Each line of the records that holds "against" should be shown in full.

___ TASK INPUTS

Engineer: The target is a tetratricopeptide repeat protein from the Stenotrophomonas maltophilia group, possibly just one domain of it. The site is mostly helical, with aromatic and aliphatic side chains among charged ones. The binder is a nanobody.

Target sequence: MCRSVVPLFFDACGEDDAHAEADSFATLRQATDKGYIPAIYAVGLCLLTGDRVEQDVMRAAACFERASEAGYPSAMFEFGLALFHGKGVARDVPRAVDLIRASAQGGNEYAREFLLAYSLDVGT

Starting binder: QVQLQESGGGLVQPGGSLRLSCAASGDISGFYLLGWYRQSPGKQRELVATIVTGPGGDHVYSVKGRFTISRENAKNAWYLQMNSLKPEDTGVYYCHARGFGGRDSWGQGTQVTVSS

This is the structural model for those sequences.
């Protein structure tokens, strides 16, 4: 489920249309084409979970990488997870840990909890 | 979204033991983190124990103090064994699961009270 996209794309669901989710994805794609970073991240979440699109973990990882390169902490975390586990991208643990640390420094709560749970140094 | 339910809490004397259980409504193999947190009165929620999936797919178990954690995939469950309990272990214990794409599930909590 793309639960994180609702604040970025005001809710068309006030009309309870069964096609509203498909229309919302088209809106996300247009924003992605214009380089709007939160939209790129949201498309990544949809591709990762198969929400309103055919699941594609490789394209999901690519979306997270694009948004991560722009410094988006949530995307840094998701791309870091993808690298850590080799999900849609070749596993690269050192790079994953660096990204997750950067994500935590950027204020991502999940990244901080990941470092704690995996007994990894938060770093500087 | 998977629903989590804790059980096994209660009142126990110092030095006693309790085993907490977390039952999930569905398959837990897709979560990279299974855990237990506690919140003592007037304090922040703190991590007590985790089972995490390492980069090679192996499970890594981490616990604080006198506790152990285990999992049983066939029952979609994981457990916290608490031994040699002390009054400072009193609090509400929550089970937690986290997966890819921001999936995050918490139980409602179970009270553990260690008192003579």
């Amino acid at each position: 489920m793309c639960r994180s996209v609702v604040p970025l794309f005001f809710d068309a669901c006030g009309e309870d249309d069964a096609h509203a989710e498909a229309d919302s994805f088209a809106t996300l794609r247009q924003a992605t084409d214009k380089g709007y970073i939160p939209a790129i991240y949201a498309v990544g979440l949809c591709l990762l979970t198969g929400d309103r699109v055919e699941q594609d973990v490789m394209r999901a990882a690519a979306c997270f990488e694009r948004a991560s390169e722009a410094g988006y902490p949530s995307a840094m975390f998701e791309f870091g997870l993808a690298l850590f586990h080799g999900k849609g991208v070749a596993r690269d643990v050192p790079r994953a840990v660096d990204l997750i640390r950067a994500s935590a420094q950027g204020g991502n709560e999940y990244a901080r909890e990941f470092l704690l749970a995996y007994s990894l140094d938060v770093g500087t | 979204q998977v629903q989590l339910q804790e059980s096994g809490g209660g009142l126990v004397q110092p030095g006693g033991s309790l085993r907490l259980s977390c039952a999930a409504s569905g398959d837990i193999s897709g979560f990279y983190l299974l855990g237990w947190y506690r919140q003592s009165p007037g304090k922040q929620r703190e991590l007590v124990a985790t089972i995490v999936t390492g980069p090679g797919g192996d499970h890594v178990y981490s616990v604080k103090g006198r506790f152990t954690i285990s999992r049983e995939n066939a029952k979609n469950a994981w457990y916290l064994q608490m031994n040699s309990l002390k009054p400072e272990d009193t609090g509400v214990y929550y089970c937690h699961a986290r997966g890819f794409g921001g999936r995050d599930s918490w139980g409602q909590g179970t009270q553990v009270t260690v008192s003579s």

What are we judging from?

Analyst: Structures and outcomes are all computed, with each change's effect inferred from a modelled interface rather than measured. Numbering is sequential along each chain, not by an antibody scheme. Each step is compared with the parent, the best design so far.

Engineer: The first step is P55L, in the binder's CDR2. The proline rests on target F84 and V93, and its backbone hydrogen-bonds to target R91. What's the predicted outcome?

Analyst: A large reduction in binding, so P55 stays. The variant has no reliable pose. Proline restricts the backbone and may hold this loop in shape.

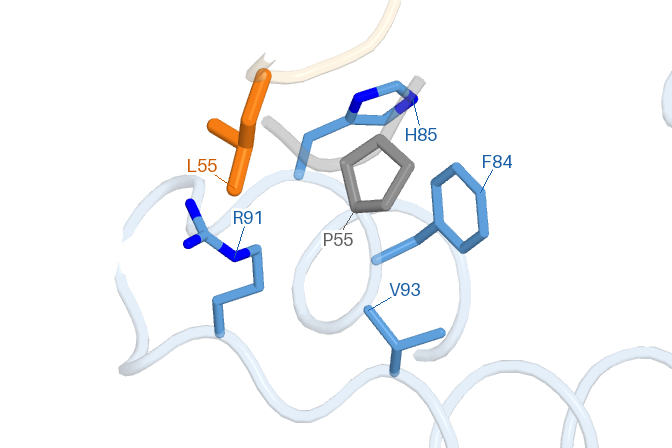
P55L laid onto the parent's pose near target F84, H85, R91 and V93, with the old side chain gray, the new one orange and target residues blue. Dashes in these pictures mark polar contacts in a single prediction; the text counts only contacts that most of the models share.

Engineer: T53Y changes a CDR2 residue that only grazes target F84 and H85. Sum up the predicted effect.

______
___ TASK INPUTS

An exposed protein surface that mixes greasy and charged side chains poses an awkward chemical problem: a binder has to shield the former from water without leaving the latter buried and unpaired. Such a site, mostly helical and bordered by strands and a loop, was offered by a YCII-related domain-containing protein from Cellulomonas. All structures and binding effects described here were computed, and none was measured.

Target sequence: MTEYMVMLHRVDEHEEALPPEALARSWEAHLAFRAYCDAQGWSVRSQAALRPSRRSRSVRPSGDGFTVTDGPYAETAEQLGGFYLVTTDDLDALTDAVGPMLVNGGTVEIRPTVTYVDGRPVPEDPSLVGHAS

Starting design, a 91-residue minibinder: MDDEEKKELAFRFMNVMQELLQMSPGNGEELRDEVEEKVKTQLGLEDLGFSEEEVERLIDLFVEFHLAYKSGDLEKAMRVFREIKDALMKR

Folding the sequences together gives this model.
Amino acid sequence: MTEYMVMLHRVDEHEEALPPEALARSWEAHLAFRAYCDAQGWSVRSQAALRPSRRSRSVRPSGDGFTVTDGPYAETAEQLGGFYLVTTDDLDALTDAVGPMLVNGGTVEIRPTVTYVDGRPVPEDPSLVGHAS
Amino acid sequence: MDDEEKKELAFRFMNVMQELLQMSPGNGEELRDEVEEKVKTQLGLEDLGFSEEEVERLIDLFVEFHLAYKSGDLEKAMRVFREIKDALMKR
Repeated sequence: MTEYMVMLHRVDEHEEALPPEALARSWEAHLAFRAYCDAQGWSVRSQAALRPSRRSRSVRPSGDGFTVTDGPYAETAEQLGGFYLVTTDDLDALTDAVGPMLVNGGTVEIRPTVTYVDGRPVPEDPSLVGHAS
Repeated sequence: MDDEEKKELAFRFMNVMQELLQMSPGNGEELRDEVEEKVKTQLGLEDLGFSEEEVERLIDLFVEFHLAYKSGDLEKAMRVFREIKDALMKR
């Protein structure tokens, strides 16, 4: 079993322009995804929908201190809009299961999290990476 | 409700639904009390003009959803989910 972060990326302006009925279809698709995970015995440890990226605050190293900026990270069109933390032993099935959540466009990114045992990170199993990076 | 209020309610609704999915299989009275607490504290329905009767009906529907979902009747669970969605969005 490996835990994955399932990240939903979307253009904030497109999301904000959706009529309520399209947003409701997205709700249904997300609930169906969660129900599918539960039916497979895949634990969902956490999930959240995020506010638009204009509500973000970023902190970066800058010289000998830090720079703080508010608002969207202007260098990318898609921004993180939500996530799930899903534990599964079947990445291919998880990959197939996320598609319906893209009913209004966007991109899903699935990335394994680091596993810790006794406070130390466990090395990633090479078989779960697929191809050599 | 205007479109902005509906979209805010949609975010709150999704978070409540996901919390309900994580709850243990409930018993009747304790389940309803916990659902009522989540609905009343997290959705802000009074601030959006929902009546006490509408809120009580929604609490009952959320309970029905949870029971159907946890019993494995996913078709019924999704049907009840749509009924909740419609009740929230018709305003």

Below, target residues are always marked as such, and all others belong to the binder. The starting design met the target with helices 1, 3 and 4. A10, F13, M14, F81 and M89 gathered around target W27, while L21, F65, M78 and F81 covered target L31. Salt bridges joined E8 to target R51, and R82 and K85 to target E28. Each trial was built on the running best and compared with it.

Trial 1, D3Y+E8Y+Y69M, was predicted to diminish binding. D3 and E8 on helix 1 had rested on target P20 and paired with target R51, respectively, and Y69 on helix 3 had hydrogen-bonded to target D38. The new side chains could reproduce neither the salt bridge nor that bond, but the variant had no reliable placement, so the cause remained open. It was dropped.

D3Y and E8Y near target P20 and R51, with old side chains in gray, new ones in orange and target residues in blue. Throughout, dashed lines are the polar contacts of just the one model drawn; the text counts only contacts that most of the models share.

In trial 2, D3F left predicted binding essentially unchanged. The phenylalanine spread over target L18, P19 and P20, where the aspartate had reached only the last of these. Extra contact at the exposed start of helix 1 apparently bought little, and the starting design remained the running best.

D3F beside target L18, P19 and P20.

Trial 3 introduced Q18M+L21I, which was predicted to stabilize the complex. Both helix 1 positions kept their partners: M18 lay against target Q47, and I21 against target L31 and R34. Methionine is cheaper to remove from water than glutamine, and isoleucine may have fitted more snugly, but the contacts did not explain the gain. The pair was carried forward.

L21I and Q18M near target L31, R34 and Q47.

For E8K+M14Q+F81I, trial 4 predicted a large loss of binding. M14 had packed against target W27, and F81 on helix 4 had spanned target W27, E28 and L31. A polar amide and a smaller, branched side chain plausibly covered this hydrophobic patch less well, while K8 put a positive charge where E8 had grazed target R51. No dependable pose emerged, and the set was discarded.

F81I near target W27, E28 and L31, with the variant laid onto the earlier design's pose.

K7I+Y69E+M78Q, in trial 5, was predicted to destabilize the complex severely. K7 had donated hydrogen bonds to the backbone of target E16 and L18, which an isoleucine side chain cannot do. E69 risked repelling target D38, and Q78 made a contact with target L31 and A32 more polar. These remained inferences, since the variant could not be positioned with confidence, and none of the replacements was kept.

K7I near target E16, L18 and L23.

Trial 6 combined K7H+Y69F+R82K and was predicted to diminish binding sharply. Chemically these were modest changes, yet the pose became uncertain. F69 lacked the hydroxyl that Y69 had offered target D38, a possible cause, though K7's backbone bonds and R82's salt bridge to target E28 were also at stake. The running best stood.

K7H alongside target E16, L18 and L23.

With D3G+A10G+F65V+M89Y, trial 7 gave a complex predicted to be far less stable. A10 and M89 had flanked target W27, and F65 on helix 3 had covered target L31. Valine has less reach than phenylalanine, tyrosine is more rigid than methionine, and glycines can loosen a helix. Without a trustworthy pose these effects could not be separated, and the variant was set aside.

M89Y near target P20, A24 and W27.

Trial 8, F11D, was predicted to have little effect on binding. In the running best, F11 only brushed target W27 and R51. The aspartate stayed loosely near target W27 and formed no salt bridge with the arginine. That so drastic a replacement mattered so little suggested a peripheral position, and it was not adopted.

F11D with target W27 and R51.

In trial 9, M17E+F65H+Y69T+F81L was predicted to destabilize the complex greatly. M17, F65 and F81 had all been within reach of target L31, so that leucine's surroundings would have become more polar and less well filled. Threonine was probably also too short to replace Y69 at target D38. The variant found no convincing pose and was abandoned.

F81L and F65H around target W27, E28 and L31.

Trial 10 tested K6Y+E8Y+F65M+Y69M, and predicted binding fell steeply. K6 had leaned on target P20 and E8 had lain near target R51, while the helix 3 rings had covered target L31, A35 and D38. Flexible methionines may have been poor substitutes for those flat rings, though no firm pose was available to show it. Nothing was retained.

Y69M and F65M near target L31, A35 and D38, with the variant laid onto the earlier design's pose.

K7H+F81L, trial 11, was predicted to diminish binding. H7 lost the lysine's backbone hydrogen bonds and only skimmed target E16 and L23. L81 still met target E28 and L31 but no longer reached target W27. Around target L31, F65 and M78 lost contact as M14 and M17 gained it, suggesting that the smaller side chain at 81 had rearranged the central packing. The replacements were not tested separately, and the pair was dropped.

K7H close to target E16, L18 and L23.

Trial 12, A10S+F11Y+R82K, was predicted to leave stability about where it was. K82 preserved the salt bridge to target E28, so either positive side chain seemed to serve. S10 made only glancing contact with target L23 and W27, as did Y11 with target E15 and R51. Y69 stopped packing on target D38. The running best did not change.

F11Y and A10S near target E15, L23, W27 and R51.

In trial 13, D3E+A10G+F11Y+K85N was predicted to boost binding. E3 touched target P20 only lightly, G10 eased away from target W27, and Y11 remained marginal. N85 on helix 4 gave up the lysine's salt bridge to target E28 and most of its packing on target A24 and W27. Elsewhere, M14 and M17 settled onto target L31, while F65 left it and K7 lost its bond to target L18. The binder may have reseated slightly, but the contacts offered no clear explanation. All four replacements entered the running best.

______

**YOUR RESPONSE:**
Trial 3 introduced Q18M+L21I, which was predicted to stabilize the complex. Both helix 1 positions kept their partners: M18 lay against target Q47, and I21 against target L31 and R34. Methionine is cheaper to remove from water than glutamine, and isoleucine may have fitted more snugly, but the contacts did not explain the gain. The pair was carried forward.
For E8K+M14Q+F81I, trial 4 predicted a large loss of binding. M14 had packed against target W27, and F81 on helix 4 had spanned target W27, E28 and L31. A polar amide and a smaller, branched side chain plausibly covered this hydrophobic patch less well, while K8 put a positive charge where E8 had grazed target R51. No dependable pose emerged, and the set was discarded.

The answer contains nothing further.